:: What you should do ::
When you find the word "salt" in a line of the entries, please copy the whole line.
# # # #
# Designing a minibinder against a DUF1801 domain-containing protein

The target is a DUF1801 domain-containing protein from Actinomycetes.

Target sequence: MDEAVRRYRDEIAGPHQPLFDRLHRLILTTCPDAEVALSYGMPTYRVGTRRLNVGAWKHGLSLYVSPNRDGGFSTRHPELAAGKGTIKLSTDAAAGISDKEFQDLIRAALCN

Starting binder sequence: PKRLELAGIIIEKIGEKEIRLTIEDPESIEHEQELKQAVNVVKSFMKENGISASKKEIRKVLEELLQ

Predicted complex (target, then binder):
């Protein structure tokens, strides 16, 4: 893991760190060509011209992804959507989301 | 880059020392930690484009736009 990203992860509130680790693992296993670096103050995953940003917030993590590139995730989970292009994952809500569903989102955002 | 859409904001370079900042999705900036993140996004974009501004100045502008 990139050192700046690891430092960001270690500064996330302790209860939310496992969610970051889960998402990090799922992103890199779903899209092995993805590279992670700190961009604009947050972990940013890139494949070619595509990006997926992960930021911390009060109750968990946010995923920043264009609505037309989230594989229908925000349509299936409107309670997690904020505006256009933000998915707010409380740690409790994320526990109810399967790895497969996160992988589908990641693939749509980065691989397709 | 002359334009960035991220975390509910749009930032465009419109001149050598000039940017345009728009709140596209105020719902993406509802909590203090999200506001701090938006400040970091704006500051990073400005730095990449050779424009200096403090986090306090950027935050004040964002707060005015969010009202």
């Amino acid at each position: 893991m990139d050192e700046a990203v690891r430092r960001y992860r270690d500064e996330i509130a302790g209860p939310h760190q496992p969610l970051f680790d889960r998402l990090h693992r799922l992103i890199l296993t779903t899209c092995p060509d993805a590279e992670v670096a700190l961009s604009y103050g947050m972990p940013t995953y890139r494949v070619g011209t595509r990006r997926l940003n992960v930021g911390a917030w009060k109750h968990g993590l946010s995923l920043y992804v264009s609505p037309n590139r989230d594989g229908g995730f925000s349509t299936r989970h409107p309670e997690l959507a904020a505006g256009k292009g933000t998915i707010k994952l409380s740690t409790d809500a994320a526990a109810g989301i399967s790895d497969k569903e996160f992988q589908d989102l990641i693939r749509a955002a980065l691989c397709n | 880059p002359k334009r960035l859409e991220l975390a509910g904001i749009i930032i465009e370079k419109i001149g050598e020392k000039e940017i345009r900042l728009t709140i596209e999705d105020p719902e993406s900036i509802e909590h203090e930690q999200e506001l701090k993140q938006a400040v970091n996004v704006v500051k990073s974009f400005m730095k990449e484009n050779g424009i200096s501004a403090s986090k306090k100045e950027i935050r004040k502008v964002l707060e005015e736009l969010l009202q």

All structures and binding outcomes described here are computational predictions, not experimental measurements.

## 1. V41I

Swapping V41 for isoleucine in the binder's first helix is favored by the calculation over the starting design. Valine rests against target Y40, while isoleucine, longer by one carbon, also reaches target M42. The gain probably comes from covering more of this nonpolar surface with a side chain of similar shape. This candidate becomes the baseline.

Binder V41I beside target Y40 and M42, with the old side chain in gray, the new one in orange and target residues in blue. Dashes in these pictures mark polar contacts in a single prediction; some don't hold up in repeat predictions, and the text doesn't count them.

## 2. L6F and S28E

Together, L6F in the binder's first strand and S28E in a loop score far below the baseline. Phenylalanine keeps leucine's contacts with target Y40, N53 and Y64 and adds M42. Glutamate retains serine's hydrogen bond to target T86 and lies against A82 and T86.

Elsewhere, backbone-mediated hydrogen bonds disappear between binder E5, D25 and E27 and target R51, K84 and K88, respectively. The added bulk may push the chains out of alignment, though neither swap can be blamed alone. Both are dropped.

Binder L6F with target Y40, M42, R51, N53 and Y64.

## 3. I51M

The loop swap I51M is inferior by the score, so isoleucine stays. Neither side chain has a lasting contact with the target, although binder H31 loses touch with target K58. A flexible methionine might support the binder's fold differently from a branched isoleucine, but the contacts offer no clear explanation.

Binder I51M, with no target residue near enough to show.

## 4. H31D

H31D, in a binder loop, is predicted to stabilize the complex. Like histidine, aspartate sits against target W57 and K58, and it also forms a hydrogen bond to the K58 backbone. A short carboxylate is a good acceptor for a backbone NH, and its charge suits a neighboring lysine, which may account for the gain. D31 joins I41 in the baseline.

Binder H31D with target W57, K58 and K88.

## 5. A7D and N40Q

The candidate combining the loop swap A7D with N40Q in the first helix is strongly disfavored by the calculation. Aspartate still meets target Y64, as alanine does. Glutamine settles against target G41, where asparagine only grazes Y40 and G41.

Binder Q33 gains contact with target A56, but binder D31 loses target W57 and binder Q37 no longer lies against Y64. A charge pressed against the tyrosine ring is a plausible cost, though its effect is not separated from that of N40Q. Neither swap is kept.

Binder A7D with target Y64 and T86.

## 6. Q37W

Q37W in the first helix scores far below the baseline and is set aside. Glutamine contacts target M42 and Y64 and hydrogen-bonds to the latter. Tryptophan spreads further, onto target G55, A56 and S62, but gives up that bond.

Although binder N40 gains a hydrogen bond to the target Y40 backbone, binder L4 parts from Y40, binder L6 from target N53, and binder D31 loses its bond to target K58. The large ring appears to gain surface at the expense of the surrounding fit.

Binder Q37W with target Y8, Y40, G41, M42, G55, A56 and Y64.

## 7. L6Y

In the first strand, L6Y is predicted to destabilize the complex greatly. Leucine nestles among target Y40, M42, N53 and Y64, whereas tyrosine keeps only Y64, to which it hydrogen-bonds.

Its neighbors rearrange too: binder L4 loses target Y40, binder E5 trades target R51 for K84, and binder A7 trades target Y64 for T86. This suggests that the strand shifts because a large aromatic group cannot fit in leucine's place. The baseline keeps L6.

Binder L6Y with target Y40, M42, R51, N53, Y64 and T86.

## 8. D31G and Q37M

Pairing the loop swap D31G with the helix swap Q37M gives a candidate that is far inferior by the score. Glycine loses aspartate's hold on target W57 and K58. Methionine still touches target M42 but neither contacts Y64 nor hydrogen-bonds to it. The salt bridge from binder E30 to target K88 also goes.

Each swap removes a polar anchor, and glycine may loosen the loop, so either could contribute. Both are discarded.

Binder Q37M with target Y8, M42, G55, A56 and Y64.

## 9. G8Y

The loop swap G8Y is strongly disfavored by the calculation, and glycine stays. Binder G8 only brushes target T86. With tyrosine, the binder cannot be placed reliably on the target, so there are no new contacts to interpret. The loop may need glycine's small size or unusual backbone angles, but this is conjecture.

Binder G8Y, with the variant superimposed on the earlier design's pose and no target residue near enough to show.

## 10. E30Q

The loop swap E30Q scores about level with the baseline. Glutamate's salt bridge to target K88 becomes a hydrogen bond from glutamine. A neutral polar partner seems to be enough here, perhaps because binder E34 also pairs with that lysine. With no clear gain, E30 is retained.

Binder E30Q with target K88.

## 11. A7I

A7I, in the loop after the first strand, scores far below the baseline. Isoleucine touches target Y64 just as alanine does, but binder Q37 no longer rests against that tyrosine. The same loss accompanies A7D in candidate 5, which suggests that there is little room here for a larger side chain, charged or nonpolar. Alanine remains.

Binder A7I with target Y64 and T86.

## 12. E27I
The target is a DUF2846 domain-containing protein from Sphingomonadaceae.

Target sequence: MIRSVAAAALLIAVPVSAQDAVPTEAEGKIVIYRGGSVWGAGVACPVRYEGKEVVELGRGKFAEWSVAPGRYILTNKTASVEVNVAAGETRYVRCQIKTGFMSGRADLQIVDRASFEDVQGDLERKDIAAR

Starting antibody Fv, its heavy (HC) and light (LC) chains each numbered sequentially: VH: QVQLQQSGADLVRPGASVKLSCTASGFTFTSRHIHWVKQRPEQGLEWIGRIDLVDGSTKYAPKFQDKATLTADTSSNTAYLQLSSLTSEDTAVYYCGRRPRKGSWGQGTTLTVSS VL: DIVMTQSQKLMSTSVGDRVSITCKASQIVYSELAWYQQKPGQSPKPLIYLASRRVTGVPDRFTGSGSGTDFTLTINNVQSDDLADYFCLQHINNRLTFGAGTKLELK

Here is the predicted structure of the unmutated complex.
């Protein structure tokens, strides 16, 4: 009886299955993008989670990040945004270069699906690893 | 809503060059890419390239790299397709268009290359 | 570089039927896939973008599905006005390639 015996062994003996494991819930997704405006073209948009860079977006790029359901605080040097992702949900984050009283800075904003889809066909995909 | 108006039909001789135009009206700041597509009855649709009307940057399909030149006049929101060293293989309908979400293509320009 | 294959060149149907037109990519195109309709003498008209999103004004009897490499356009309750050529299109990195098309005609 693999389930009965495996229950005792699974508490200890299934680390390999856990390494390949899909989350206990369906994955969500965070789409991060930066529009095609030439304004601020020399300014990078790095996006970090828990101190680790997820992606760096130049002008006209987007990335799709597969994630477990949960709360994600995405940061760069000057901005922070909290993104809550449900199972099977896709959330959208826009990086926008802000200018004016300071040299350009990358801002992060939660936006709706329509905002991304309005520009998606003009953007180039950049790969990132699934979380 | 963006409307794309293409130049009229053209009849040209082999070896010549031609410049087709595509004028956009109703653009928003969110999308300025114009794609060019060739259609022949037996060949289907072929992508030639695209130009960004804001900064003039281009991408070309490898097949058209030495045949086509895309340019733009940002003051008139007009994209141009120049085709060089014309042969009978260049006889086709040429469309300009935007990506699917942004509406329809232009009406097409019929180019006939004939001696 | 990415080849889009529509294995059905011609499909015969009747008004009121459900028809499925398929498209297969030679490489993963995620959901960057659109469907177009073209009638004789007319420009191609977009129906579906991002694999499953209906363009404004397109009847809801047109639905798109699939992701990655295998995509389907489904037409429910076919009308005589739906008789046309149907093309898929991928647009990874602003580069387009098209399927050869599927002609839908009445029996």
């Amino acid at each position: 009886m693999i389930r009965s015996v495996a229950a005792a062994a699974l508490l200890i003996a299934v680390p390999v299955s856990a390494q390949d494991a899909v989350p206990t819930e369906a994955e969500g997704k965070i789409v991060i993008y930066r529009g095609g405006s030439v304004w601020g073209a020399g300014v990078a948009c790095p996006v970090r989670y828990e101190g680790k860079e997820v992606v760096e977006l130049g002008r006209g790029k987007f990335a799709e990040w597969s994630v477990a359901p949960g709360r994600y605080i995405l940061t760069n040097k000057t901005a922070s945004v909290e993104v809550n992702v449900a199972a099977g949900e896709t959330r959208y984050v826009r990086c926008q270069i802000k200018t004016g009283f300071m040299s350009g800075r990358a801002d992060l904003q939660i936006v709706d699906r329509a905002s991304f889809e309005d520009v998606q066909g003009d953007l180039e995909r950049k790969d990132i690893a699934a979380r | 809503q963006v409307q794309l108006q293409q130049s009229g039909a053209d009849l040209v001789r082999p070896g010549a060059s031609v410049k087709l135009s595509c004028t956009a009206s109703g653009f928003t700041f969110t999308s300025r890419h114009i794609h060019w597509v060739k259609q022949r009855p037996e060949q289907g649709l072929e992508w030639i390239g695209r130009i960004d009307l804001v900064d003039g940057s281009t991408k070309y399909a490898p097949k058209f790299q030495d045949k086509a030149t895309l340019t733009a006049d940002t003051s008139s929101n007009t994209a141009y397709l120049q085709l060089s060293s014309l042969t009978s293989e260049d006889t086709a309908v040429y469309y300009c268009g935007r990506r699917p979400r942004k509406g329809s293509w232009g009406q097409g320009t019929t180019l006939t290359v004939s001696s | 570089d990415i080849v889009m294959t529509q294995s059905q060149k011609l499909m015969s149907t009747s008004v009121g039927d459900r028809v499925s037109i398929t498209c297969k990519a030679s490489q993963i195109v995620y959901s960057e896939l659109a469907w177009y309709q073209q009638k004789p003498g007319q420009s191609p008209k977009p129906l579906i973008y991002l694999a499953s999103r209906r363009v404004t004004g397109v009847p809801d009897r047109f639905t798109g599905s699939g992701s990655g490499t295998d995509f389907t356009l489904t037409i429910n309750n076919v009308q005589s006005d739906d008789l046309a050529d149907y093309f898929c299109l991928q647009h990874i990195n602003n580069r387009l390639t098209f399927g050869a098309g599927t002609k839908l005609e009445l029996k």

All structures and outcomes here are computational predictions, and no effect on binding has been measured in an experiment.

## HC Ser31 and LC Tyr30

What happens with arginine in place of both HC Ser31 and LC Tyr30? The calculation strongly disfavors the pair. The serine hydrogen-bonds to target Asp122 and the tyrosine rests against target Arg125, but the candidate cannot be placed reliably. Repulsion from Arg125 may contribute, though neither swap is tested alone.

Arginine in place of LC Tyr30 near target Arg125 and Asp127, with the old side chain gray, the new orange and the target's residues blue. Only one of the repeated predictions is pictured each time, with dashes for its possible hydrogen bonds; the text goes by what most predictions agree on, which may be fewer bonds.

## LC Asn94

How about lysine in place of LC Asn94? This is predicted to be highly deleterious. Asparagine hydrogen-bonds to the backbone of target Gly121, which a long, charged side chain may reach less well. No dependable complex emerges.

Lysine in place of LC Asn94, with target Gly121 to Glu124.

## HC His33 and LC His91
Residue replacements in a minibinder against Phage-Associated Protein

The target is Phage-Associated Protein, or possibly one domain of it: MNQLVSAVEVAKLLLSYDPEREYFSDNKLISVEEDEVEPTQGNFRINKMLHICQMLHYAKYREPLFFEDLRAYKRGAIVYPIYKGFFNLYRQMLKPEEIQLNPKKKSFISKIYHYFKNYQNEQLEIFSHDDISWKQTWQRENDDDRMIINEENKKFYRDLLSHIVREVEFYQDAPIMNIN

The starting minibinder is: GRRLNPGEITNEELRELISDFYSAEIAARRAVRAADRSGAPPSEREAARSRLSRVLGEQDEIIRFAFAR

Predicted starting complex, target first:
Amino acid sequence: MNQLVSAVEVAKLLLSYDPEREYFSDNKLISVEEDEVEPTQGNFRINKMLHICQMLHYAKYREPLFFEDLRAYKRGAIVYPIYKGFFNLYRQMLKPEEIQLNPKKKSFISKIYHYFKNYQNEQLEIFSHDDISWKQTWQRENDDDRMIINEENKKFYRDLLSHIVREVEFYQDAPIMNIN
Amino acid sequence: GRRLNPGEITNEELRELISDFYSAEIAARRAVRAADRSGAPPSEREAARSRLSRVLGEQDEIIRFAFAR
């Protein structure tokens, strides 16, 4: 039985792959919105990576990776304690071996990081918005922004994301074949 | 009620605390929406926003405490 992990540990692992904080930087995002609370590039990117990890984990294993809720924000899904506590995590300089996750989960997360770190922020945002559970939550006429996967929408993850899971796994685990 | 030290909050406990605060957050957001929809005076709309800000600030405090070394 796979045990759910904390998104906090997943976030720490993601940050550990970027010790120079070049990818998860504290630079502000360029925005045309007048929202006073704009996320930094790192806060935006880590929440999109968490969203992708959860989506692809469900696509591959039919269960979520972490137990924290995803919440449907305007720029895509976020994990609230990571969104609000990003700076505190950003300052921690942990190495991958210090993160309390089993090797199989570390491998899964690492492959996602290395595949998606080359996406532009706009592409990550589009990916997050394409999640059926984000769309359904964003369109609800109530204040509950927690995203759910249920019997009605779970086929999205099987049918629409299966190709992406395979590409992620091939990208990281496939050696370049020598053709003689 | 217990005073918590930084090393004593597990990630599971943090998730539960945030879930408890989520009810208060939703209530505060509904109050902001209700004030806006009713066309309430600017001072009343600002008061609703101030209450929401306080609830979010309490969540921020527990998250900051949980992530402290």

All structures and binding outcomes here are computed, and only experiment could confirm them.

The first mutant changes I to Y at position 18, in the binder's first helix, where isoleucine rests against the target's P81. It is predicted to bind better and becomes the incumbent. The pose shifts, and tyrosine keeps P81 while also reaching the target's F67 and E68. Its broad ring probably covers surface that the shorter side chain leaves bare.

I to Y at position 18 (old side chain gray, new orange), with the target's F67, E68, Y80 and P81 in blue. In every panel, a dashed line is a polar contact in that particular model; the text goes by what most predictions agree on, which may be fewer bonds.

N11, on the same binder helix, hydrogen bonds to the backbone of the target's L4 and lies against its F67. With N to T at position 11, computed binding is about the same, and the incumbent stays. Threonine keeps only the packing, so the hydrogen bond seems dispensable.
# # # #
:: Solution ::
Pairing the loop swap D31G with the helix swap Q37M gives a candidate that is far inferior by the score. Glycine loses aspartate's hold on target W57 and K58. Methionine still touches target M42 but neither contacts Y64 nor hydrogen-bonds to it. The salt bridge from binder E30 to target K88 also goes.
The loop swap E30Q scores about level with the baseline. Glutamate's salt bridge to target K88 becomes a hydrogen bond from glutamine. A neutral polar partner seems to be enough here, perhaps because binder E34 also pairs with that lysine. With no clear gain, E30 is retained.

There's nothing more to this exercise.